於飛歎了口氣:“或許是我說的有些重了,但我是想讓你明白這個道理,雖然他們有著諸般不對,不過我們絕不能和他們一樣,要不然與他們又有何區別?如果你真的認識到了錯誤,我希望明天的辦公桌上能夠看到你的檢討,我不給你規定字數,一切全靠你自己的覺悟”。
停頓了一會,他拍了拍手,道:“好了,大家安靜一下,針對這兩個娃娃諸位有什麼好的解釋,說說看。”
“這,據我了解童超是一個很溫和的人,怎麼會買這樣的東西?”
“如果娃娃真的是死者童超之物,可他將兩個娃娃粘上頭發,是不是代表這是兩個女人,眉心插上細針代表著一種報複?”
“杜名義真有你的”,付雙橋一瞬間又回複了開朗,指著這兩個娃娃,高深莫測的道:“根據我查找的諸多資料,在古希臘曾經有一個傳說,那就是紮小人,根據古書傳聞,很久以前在一個山村有一對青梅竹馬的戀人,在他們成年的時候選擇了婚姻的殿堂,原本故事就該這樣結束,可是新郎在一次打獵中救回了一個年輕人,這是不幸的開始,年輕人英俊儒雅,風度翩翩,這讓沒有經曆外麵汙染的新娘感覺到了另一番的柔情,丈夫和村中其它人比,顯得鶴立雞群,可是和年輕人站在一起,卻是差得不止一籌,而年輕人也被村中純淨美貌的新娘所吸引,在一次新郎外出時,他們選擇了偷情,如果他們就此斷絕,本來也不會生出禍端,隻可惜年輕人有個好爹,他就慫恿新娘和他遠走高飛,新娘當時被他迷的魂不守舍,沒有多想就答應了他的請求。
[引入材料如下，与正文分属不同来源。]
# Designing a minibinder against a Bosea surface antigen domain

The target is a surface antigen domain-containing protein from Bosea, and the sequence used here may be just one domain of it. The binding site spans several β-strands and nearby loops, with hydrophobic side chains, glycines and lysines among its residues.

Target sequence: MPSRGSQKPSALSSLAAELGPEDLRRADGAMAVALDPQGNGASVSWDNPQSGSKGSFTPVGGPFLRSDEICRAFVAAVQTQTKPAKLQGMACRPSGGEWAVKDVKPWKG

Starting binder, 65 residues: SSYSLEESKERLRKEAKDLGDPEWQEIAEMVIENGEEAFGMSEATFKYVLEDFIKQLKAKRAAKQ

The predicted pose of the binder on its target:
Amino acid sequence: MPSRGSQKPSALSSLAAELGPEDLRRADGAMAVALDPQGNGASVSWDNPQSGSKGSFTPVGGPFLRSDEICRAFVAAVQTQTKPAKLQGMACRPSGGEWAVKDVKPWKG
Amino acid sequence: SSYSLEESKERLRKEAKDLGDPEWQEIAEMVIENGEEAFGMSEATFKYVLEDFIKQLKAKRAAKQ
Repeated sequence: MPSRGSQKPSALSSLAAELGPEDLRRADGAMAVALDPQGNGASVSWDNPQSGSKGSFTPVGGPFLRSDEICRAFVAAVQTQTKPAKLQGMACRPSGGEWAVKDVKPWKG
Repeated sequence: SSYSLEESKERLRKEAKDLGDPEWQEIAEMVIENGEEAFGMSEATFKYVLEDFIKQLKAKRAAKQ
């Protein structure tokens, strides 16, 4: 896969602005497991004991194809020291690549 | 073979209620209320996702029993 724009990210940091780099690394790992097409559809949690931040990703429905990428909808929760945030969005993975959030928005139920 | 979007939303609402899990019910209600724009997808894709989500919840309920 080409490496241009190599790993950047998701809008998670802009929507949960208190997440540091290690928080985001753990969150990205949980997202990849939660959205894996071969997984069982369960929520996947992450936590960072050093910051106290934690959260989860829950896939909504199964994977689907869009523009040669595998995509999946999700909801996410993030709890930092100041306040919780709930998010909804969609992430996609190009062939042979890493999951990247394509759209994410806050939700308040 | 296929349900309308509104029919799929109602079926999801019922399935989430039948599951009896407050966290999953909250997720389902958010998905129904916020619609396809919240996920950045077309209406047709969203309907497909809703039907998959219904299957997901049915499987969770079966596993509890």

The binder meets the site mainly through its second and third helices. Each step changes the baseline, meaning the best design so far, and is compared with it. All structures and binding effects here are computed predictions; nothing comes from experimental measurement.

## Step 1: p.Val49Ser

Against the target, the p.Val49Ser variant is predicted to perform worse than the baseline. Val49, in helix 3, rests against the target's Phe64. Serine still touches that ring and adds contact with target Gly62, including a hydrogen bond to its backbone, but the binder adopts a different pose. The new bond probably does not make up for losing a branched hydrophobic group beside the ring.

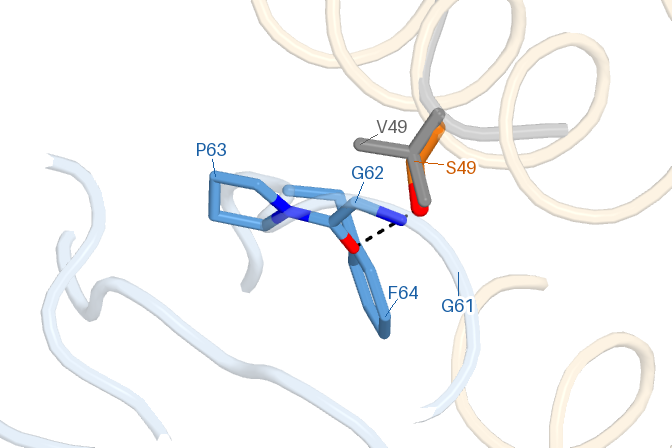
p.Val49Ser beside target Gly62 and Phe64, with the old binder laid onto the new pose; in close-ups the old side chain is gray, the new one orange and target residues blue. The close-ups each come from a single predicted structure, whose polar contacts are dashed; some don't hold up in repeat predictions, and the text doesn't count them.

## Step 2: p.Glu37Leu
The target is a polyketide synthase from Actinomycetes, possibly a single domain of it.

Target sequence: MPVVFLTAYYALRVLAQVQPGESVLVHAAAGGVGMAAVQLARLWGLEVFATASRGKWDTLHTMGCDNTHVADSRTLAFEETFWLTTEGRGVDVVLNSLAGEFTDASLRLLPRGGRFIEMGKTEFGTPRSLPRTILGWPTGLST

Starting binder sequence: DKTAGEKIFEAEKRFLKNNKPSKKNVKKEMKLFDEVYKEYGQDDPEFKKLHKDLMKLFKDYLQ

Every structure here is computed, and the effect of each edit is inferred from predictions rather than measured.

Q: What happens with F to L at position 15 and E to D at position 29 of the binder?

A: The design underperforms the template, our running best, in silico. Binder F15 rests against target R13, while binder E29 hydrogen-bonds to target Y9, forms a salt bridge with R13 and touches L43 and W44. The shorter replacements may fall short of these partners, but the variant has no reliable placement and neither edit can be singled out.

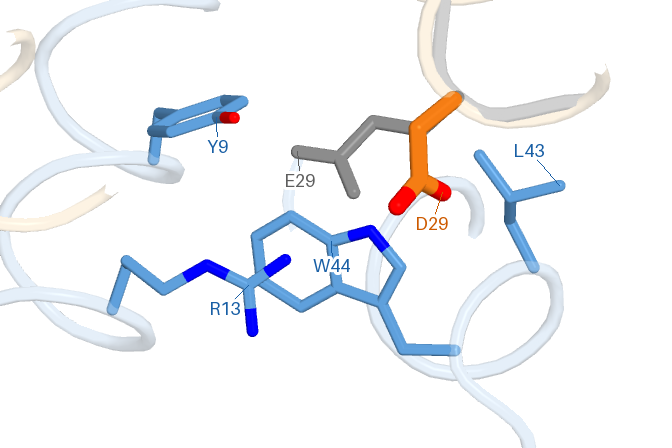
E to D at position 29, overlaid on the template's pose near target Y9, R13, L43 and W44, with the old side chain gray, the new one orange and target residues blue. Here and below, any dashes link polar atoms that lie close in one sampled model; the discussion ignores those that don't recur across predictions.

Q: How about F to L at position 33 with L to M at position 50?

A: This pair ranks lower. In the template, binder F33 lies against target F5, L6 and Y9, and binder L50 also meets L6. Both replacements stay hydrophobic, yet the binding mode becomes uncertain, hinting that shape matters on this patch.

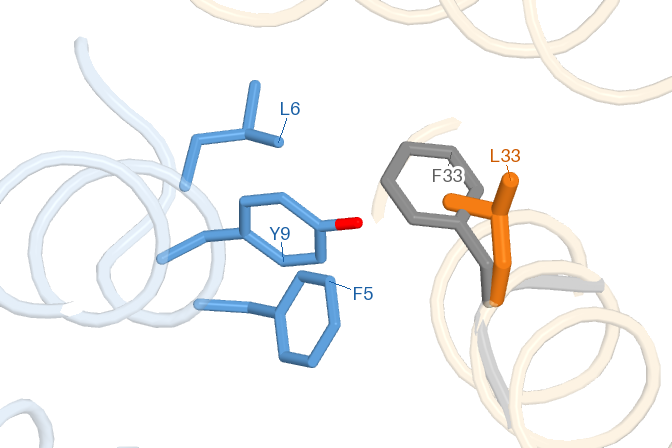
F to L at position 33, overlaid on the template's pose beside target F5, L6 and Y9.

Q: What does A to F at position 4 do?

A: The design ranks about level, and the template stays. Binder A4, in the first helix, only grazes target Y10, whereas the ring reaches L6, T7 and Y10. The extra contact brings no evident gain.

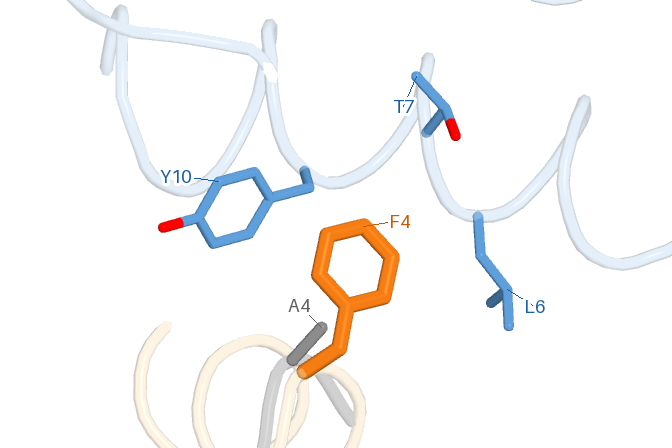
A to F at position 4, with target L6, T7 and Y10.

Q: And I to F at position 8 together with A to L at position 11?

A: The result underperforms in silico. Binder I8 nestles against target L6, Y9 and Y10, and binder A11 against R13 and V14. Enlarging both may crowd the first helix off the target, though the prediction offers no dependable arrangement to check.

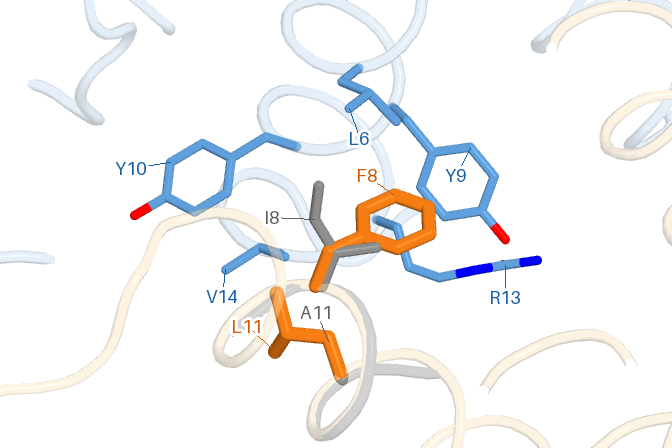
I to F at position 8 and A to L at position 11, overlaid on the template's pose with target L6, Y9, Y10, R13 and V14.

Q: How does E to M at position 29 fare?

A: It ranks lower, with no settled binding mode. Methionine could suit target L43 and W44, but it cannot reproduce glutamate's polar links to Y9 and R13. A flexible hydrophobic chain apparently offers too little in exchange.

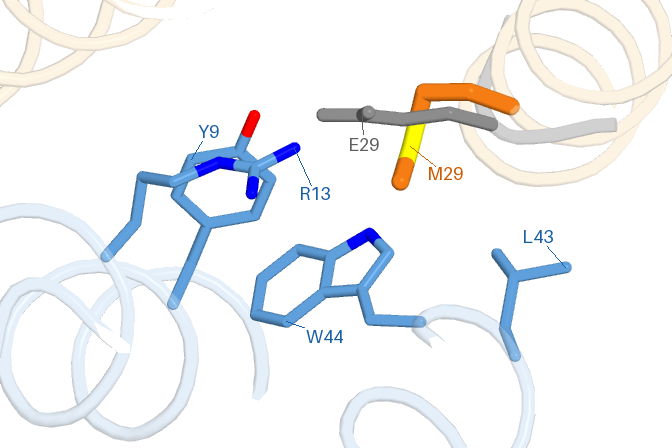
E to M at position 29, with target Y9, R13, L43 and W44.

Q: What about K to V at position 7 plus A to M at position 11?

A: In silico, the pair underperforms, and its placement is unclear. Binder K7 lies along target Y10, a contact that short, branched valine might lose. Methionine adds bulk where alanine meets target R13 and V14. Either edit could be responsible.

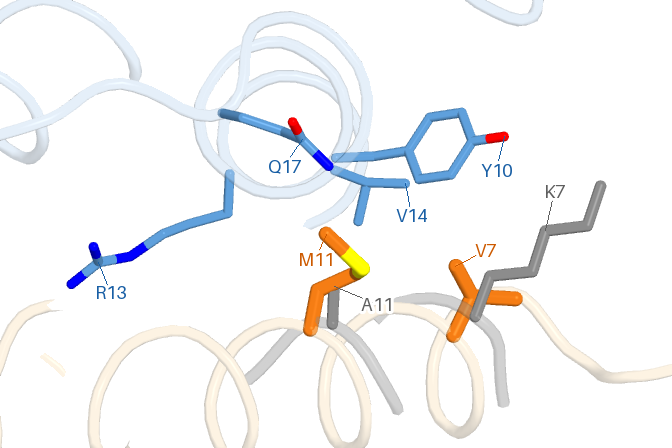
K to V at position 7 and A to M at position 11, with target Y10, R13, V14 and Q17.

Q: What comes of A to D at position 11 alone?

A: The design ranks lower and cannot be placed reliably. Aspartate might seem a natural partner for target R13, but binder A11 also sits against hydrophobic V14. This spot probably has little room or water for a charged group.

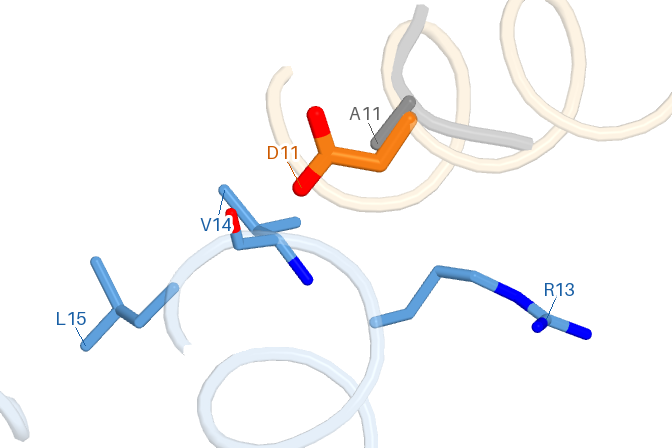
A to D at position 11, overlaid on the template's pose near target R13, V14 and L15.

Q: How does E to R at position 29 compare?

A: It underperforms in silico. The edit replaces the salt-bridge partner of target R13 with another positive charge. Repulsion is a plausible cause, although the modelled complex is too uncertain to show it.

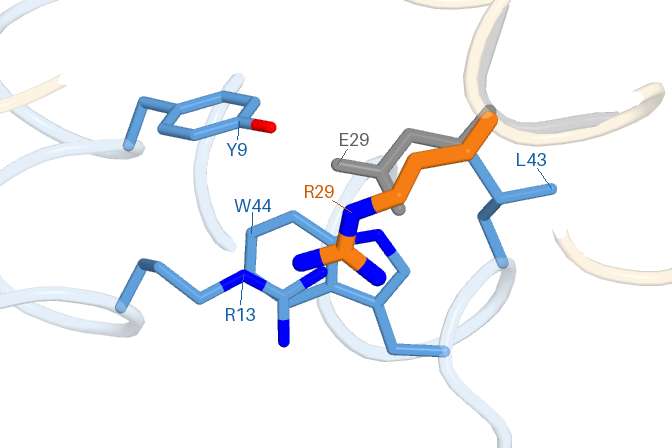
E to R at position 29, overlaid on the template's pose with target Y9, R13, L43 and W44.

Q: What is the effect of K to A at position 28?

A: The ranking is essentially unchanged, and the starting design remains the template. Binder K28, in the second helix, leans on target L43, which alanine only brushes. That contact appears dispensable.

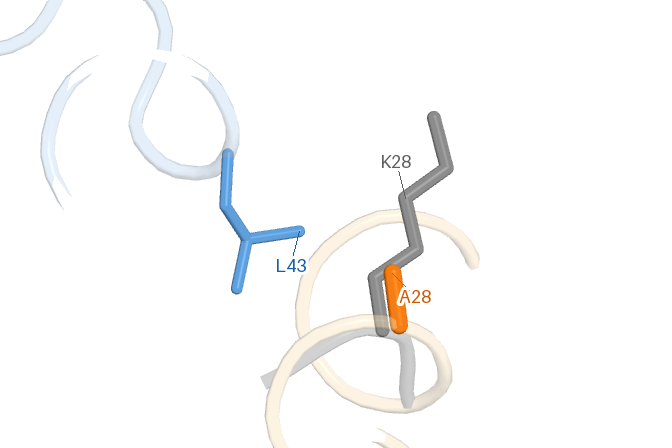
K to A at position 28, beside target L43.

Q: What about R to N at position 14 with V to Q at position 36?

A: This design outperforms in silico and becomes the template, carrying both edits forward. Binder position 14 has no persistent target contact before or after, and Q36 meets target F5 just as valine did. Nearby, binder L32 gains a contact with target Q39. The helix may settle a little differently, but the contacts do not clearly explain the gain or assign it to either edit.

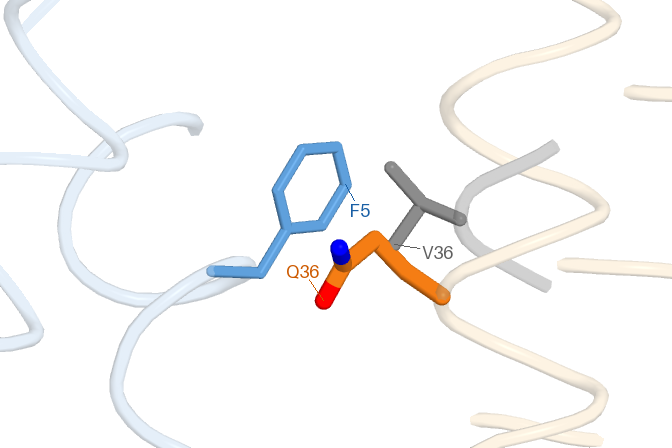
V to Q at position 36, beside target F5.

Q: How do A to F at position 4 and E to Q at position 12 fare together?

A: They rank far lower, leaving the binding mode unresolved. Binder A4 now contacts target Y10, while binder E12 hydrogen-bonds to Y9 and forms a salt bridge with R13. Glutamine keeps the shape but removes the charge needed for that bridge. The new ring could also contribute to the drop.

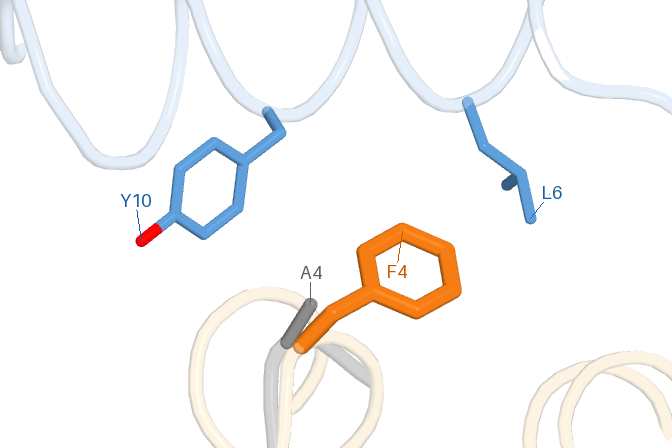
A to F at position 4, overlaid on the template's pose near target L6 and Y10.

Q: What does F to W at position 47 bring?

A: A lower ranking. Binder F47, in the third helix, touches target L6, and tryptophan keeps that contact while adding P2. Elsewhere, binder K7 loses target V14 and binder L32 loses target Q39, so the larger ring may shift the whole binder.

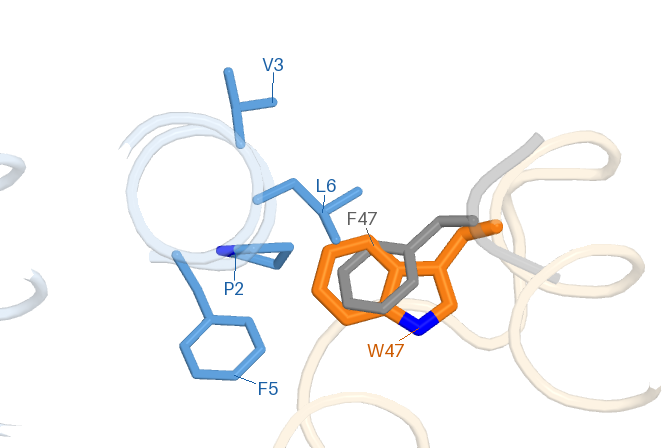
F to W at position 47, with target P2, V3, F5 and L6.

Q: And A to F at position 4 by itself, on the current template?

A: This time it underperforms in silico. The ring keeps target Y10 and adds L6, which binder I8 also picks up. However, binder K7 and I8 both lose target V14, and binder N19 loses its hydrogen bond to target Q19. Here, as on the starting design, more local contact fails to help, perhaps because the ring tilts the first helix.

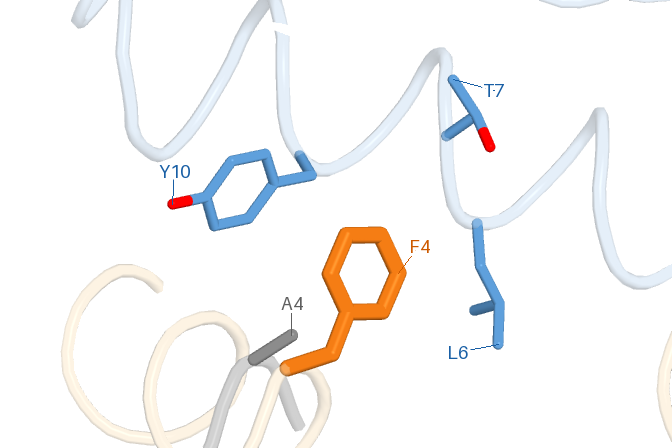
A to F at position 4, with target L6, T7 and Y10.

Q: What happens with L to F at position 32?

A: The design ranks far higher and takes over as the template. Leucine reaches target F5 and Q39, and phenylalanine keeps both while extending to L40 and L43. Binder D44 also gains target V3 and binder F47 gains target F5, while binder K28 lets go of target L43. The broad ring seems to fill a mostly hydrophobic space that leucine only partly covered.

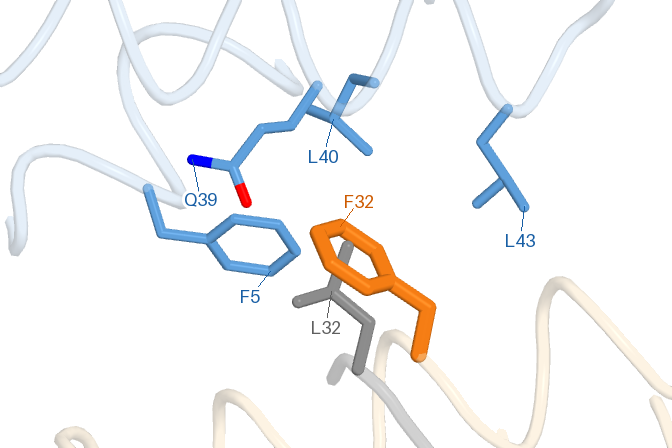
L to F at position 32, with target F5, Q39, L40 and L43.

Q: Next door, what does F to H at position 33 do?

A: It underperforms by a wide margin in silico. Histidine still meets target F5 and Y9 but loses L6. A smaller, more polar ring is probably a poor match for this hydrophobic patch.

那一天,村莊的人們永生難忘,大批的士兵開拓進了村莊,恭迎著年輕人離開,當然還有美麗的新娘,新郎站在風中淩亂,不斷的呼喊,可是除了脖子上兩把鋥亮的大刀,新娘甚至都沒有一個轉身,新郎心灰意冷,每天都在家中紮著一個骷髏,而骷髏的頭上粘著長長的秀發。”
或許是累了,付雙橋停止了後麵的說辭。
“後麵呢?”
“我草,付雙橋你是不是皮癢了。”
……
付雙橋聳了聳肩:“為了查這些資料,你們知道我查了多少史書,最後還是無意間在一本古卷中發現的,到現在晚飯還沒吃,口也渴的要命。”
“咳”,於飛輕輕的咳嗽了一聲。
付雙橋的身體不由自主的一個激靈,暗罵自己說故事怎麼忘記了地點,隨後稍作調整,即刻說道:“說話還真是神奇,新郎首先紮的是骷髏的眼睛,可是不久之後新娘在洗臉時常常發現自己的眼眶中會不時的流出淚水,而年輕人有錢有勢,當時請了十裏八鄉最好的大夫,當經過第十五個大夫之後,新娘的眼眶終於不在流血,這可高興壞了年輕人,可是好景不長,新娘的鼻子不時又開始流血,原來新郎將細針移向了鼻子處,就這樣,流過了七竅,最終細針劃向了眉心,而新娘也終於進入了沉睡,無論如何都沒有醒了,新郎得知這個消息之後,選擇了縱崖身亡,不過在臨死前,留下了地鉚釘,紮小人這六個字”。